» **Data provided**:
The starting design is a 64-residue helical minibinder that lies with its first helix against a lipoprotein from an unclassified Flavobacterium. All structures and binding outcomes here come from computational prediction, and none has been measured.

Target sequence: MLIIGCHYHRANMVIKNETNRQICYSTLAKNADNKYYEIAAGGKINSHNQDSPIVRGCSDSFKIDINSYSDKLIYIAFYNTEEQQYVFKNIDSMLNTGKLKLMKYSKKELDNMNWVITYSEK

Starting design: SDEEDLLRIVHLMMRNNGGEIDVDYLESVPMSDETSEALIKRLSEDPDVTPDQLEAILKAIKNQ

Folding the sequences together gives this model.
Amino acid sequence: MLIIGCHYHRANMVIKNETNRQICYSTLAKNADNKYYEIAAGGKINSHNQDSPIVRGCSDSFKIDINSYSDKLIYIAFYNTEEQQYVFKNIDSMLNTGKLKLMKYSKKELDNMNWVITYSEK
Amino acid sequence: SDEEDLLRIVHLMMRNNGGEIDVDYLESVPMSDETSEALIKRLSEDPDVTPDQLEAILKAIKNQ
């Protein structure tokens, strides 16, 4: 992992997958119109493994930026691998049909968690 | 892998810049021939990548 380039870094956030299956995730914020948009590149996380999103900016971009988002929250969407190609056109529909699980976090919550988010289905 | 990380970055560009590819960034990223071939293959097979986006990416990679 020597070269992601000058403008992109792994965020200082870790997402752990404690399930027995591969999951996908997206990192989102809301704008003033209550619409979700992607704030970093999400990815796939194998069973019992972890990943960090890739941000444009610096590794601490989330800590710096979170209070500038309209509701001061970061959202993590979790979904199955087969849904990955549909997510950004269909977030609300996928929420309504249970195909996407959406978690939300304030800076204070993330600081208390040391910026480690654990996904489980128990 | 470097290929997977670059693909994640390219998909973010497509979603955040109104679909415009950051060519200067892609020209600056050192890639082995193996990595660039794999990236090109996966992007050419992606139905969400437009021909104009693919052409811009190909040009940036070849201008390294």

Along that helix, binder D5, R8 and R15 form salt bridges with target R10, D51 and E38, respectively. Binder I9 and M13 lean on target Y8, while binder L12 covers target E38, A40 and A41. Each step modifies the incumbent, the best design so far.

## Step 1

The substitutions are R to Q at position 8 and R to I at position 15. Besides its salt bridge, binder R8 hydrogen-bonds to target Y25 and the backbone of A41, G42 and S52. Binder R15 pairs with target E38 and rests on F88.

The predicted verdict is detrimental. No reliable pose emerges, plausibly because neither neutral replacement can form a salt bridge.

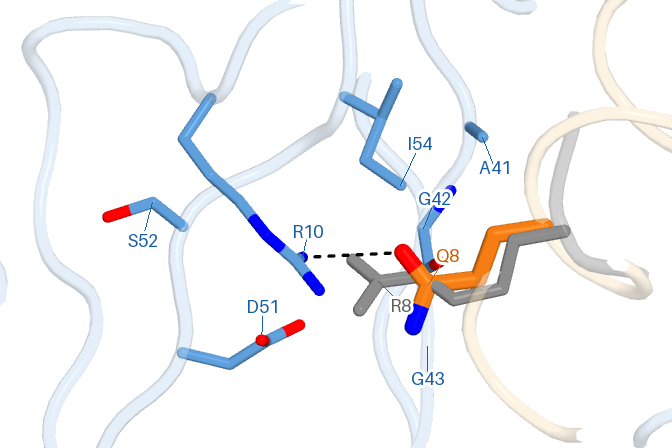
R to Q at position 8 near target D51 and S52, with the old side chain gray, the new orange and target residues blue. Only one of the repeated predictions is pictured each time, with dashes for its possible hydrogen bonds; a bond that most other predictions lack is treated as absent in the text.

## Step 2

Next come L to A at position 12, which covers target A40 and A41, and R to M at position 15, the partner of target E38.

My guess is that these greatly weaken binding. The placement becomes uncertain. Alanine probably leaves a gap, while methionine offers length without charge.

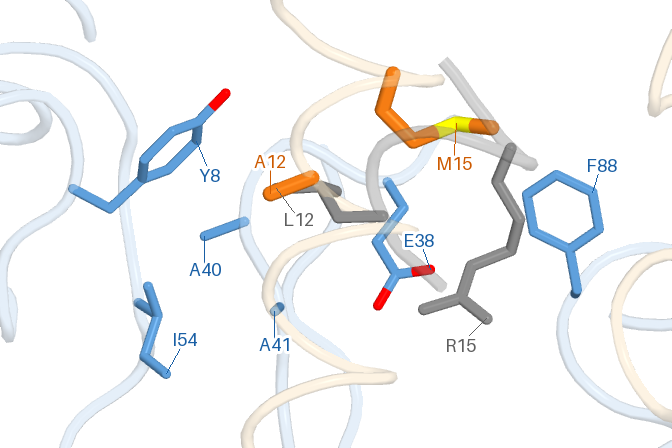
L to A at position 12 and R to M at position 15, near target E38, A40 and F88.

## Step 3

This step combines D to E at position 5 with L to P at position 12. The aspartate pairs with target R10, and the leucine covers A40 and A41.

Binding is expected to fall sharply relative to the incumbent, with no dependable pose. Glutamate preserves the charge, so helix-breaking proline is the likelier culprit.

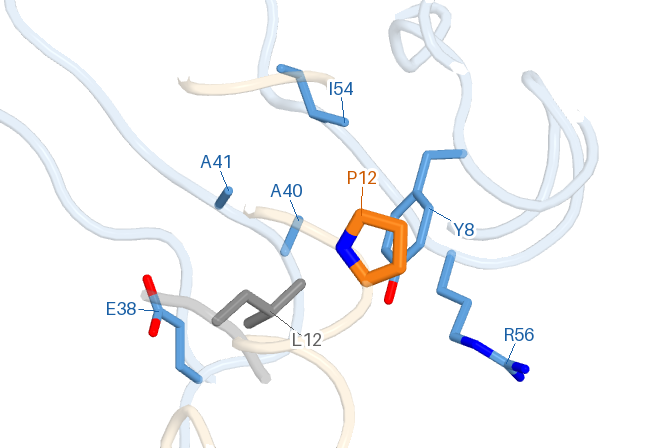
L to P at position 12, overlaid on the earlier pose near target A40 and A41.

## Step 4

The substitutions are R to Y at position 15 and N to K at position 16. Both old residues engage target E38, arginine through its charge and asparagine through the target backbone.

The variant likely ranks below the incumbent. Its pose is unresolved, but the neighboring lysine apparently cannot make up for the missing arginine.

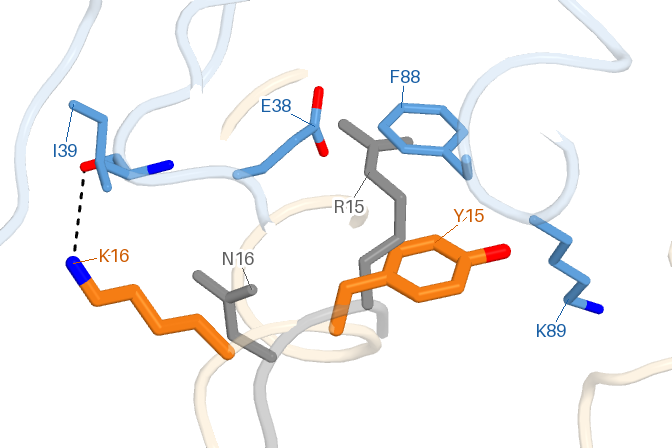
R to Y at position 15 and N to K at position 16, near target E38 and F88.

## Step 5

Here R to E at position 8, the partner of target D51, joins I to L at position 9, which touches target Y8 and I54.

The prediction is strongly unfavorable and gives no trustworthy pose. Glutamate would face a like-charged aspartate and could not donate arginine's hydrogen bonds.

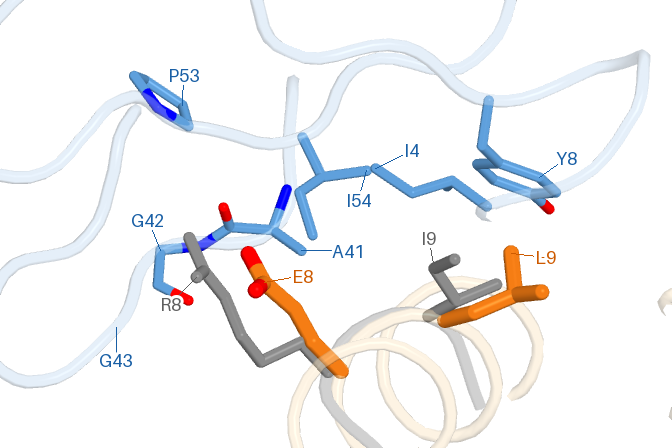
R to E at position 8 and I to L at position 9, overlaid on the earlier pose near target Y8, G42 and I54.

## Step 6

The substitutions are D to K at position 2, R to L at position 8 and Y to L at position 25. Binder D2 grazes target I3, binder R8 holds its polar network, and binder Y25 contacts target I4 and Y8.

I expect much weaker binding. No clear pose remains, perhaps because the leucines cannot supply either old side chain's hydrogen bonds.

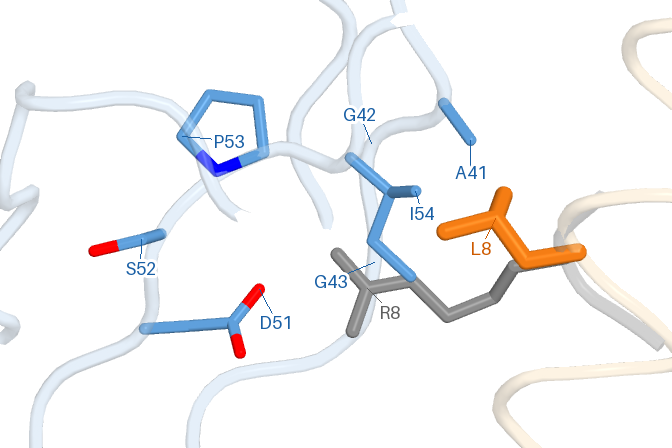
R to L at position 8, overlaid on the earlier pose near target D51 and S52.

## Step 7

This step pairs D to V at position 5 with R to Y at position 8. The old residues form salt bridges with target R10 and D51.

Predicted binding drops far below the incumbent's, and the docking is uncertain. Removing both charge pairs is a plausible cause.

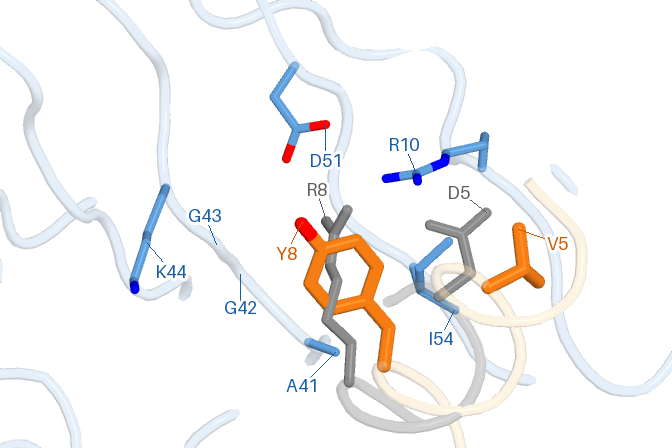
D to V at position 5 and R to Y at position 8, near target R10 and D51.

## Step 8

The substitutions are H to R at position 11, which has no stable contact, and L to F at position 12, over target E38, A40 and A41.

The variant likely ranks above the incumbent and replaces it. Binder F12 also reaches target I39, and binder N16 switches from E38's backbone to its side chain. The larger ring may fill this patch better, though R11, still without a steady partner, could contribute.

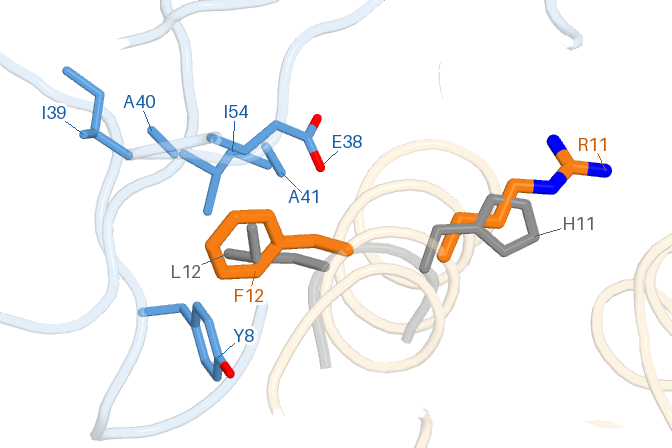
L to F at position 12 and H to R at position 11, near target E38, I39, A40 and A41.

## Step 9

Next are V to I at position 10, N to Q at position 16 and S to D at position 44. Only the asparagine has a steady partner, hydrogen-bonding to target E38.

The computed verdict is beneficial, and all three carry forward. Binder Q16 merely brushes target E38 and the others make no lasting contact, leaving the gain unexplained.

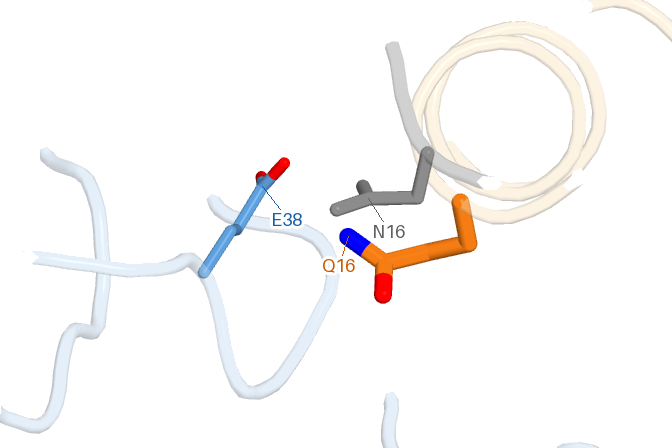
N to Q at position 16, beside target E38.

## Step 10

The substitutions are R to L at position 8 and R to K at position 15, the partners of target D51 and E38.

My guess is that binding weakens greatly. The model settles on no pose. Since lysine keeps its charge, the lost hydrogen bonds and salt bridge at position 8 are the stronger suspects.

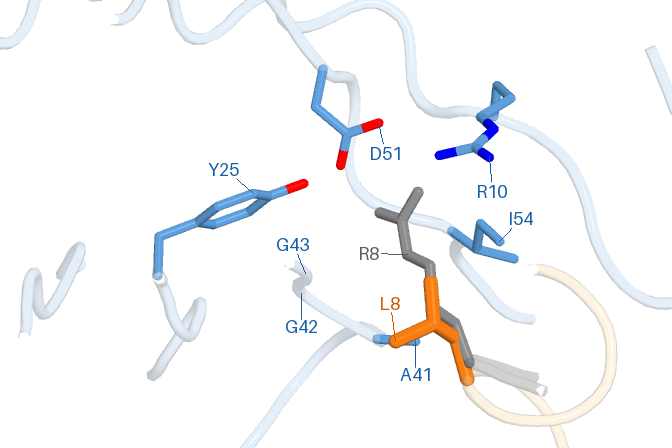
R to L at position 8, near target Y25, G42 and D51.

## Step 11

» **Task item**: Once you have found every line in the listing that holds the string "lysine", copy each of them.

» **Your response**:
The variant likely ranks below the incumbent. Its pose is unresolved, but the neighboring lysine apparently cannot make up for the missing arginine.
My guess is that binding weakens greatly. The model settles on no pose. Since lysine keeps its charge, the lost hydrogen bonds and salt bridge at position 8 are the stronger suspects.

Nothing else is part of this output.